Friday, December 8, 2006

Diffuse brainstem glioma






Findings

Figure 1: Axial postcontrast CT image shows non-enhancing diffuse mass causing expansion of the pons and engulfing the basilar artery.
Figure 2: Axial T2 image shows the hyperintense mass lesion causing marked expansion of pons more clearly and the flow void in basilar artery. Notice the mass effect on the fourth ventricle that is distorted and displaced posteriorly.
Figure 3: Sagittal post gad T1 image showing the cranio-caudal extent of mass lesion with involvement of entire brainstem.


Diagnosis: Diffuse brainstem glioma


Precise diagnosis of the different brainstem tumors by neuroimaging is very important in patient management. Focal brainstem tumors are treated surgically, whereas diffuse tumors are treated with chemotherapy and radiation.

Patients with NF1 have a higher incidence of brain tumors, with the brainstem commonly involved. Although the imaging appearance of these tumors is similar, they often have a relatively indolent clinical course.

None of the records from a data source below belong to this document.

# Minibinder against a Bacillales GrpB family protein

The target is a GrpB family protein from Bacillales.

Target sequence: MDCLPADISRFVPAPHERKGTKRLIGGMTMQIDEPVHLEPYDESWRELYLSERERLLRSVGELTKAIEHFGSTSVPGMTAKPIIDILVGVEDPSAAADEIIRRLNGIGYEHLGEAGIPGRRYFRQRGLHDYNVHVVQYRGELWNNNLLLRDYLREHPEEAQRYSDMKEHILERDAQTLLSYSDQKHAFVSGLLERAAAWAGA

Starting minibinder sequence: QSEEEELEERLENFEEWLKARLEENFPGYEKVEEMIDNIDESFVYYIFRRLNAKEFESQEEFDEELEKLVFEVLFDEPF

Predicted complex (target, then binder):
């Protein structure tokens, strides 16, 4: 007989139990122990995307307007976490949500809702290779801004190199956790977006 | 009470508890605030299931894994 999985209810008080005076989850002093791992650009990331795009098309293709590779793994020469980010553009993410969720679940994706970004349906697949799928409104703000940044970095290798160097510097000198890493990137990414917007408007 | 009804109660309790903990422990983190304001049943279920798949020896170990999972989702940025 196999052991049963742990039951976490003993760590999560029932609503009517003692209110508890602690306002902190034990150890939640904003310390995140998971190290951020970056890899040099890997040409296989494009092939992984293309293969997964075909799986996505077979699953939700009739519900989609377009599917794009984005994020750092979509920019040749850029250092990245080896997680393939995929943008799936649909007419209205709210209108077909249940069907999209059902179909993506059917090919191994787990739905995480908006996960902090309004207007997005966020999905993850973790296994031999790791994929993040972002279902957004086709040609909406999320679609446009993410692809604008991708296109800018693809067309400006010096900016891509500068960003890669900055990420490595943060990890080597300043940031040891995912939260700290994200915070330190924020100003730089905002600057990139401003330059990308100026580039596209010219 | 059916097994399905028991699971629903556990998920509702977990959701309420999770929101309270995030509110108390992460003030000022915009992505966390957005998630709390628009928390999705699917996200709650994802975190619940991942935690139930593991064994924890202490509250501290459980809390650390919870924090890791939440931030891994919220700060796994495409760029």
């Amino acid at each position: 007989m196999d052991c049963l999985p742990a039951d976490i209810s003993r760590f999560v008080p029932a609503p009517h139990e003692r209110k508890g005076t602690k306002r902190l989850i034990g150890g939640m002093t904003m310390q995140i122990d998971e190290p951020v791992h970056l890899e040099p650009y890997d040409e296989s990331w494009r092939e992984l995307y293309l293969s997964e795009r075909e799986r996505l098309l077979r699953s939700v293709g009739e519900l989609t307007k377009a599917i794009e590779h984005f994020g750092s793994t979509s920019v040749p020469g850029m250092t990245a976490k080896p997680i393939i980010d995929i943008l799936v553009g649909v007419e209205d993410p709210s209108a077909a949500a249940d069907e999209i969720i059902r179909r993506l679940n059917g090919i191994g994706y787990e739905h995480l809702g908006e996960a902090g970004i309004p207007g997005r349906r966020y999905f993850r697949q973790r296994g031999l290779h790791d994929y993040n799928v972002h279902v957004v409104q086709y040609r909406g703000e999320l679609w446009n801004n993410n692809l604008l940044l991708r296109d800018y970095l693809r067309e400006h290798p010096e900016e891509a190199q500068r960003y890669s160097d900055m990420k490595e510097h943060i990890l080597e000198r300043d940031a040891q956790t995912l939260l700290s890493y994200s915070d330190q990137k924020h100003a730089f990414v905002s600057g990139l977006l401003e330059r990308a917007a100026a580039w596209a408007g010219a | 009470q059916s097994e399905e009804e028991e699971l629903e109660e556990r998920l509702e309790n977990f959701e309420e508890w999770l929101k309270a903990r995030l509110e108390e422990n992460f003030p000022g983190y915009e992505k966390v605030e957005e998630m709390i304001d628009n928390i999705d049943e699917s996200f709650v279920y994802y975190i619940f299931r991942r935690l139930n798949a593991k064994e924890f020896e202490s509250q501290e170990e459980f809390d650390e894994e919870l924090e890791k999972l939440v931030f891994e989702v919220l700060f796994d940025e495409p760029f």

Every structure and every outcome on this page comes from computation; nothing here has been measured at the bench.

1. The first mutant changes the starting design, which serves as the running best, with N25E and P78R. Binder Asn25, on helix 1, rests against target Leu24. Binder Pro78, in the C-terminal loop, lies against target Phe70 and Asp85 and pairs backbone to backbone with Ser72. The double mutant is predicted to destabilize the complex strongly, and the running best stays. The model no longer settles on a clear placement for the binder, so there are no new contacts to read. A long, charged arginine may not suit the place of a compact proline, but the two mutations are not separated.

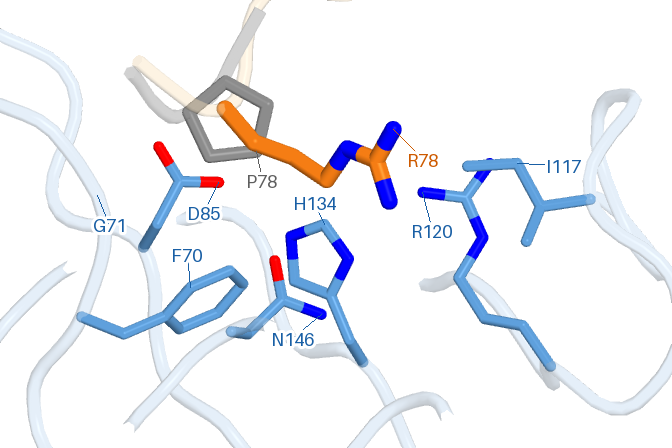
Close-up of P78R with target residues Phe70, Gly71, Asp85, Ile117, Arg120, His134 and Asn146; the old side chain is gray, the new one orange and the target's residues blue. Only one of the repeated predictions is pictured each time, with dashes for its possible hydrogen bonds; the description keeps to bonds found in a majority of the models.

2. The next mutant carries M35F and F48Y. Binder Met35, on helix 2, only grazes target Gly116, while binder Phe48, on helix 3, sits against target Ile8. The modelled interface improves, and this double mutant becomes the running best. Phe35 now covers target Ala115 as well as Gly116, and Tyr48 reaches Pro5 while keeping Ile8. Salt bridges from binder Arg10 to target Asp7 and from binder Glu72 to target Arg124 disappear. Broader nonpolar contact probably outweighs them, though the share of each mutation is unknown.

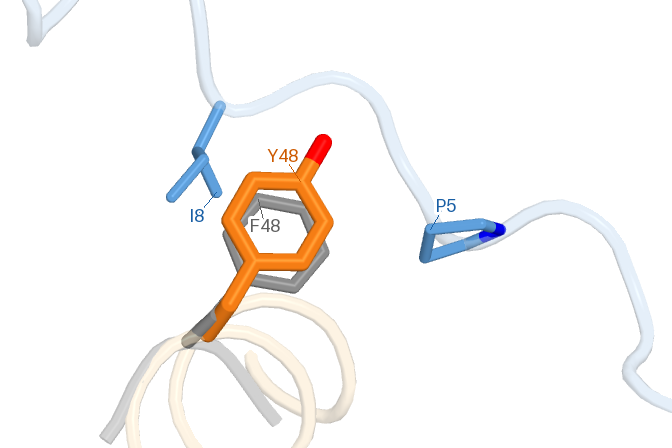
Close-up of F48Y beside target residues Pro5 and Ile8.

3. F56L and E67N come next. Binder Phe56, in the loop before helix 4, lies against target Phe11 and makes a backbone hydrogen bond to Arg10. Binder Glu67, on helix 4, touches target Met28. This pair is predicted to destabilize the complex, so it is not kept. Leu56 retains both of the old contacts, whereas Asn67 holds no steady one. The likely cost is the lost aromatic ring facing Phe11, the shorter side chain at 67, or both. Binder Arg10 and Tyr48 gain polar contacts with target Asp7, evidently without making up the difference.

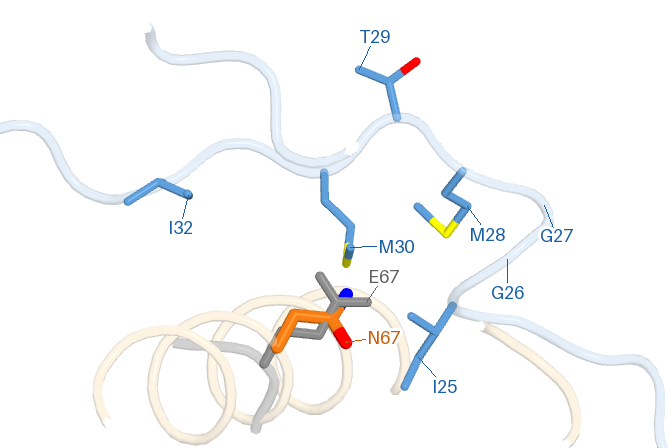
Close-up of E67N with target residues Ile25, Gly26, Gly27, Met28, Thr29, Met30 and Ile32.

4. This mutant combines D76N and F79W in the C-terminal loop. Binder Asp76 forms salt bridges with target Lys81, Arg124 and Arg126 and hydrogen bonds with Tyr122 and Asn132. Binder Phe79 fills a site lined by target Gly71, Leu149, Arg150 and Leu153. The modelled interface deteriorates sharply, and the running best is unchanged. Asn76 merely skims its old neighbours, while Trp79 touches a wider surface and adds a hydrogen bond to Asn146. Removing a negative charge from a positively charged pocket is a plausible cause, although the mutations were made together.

Brainstem gliomas constitute about 15% of all pediatric CNS tumors with peak incidence between 3 and 10 years old. These are heterogeneous groups of tumors that may be diffuse, focal, dorsally exophytic, or cervicomedullary. These tumors commonly present with symptoms of double vision, weakness, unsteady gait, difficulty in swallowing, headache, dysarthria, nausea, and vomiting. Rarely, behavioral changes and seizures may also be seen in children with this tumor. Although no definite familial tendency is known, there is an increased incidence of brainstem gliomas in patients with neurofibromatosis Type 1.

Magnetic resonance imaging has emerged as the primary diagnostic modality for brainstem gliomas. MRI multiplanar images assist in the establishment of the tumor diagnosis, identification of tumor epicenter, and prediction of its biological behavior. Diffuse neoplasms tend to smoothly enlarge the affected area without focal areas of exophytic tumor. They are generally poorly marginated and involve more than 50% of the brainstem in the axial plane at the level of maximal involvement. Minimal or no contrast enhancement is seen after gadolinium, although enhancement is commonly seen after radiation therapy. It is difficult to biopsy these lesions because of the proximity of vital structures and thus imaging plays a crucial role in the diagnosis. Focal tumors are generally well marginated and involve less than 50% of brainstem in the axial plane. Focal neoplasms often enhance and have a better prognosis in general than diffuse neoplasms.

Diffuse gliomas are unfortunately the most common brainstem lesions, and they have the worst prognosis among the brainstem gliomas. Radiation and/or chemotherapy are the current mainstays of treatment for diffuse brainstem gliomas. The majority of focal neoplasms are amenable to surgery and longer survival.